= Work instructions =
What needs reproducing is the run of lines in the data below starting at the line with "The p.Phe38Ile mutation, overlaid" and ending at the line with "The p.Phe38Met mutation, overlaid", both ends included. Copy it exactly, without pictures, and add nothing.

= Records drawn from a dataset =
——————————

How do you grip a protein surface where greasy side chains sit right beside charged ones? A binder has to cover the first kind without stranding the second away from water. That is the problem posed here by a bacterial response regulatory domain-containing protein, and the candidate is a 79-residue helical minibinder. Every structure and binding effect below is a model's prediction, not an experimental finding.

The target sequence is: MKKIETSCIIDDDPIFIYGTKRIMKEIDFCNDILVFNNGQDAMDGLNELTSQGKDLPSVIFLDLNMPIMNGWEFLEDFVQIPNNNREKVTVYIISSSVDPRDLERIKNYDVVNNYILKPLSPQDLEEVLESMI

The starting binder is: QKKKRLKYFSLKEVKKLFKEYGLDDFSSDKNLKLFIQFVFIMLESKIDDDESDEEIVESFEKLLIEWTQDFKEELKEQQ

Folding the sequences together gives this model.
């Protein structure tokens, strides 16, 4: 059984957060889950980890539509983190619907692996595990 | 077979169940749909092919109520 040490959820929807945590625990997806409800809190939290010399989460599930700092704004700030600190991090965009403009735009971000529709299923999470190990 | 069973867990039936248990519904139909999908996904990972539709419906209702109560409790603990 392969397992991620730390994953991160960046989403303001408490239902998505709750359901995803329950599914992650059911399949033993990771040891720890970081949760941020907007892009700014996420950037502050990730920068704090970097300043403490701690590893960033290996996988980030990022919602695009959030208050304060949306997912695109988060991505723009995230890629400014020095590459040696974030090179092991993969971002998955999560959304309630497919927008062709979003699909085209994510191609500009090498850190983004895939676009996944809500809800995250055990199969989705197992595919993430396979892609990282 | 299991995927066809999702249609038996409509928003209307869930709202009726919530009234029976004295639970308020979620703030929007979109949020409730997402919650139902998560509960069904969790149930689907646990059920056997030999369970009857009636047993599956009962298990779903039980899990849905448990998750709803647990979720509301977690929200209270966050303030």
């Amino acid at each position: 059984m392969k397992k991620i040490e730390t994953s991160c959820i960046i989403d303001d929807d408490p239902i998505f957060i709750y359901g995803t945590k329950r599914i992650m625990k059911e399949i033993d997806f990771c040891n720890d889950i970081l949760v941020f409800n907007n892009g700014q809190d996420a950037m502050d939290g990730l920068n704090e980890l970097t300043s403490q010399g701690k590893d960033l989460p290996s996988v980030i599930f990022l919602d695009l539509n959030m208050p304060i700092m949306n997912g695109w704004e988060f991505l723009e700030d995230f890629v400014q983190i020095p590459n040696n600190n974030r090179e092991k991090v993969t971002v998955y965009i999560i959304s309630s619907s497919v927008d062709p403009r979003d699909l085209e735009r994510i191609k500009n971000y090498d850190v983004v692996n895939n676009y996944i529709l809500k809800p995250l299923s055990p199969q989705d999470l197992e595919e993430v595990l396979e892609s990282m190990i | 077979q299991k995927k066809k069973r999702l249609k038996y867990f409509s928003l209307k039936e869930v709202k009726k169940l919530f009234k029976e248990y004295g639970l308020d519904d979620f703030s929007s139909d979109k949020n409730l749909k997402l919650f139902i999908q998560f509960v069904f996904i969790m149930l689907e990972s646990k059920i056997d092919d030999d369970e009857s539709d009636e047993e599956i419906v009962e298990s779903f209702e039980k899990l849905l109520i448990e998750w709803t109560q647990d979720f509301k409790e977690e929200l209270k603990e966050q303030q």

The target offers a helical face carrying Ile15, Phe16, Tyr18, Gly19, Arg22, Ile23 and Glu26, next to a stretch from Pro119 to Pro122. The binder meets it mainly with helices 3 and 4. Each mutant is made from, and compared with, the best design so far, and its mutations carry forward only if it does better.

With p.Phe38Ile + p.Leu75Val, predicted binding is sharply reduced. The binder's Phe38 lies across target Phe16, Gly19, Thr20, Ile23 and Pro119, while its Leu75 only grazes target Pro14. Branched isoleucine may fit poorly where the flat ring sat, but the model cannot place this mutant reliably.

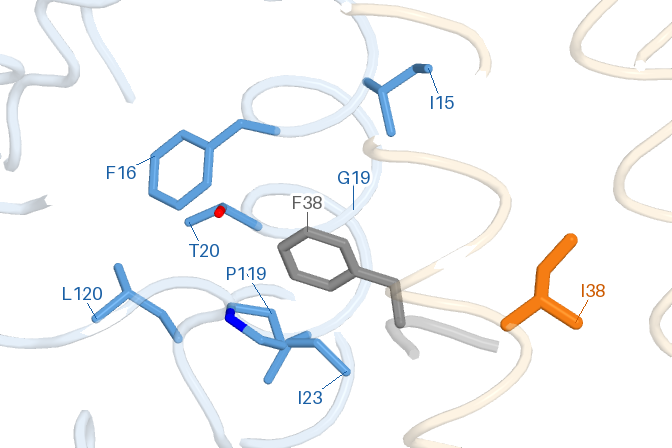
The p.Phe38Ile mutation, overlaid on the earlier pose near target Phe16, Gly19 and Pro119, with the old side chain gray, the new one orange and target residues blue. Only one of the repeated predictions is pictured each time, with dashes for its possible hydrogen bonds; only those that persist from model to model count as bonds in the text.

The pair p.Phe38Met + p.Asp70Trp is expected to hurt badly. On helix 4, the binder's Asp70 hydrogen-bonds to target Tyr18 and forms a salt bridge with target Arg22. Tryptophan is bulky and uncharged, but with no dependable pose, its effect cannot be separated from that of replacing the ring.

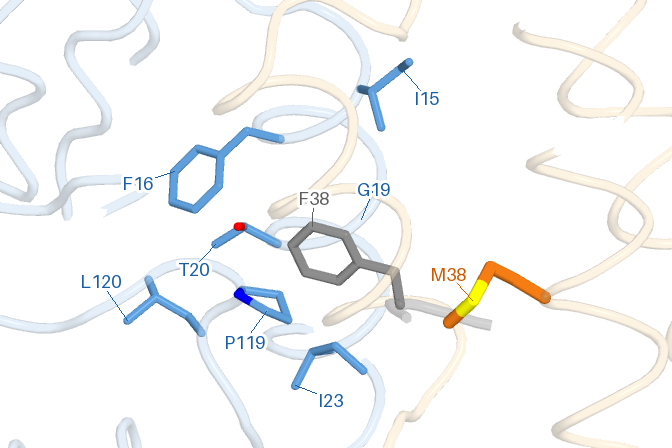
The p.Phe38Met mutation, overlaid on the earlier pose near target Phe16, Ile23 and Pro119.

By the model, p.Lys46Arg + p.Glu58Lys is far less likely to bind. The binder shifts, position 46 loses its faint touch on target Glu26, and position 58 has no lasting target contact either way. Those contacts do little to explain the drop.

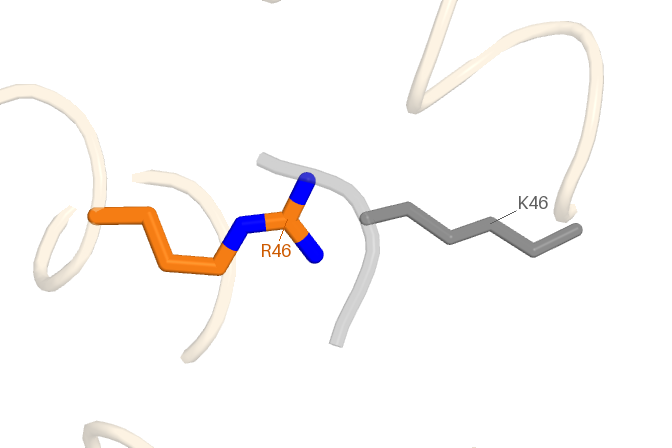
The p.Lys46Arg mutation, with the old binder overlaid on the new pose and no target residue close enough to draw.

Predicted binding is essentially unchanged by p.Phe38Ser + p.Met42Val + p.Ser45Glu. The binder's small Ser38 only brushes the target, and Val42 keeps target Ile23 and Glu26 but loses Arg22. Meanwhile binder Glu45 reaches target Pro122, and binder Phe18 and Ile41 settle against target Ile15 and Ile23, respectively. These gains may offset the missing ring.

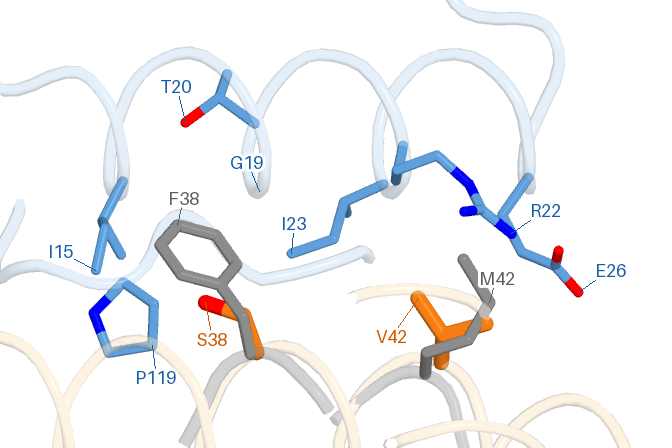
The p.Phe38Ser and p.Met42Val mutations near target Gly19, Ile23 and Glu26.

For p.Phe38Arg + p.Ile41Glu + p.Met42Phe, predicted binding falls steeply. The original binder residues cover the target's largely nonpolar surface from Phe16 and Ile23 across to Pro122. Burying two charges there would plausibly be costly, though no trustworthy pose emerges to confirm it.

——————————

= Response to this task =
The p.Phe38Ile mutation, overlaid on the earlier pose near target Phe16, Gly19 and Pro119, with the old side chain gray, the new one orange and target residues blue. Only one of the repeated predictions is pictured each time, with dashes for its possible hydrogen bonds; only those that persist from model to model count as bonds in the text.

The pair p.Phe38Met + p.Asp70Trp is expected to hurt badly. On helix 4, the binder's Asp70 hydrogen-bonds to target Tyr18 and forms a salt bridge with target Arg22. Tryptophan is bulky and uncharged, but with no dependable pose, its effect cannot be separated from that of replacing the ring.

The p.Phe38Met mutation, overlaid on the earlier pose near target Phe16, Ile23 and Pro119.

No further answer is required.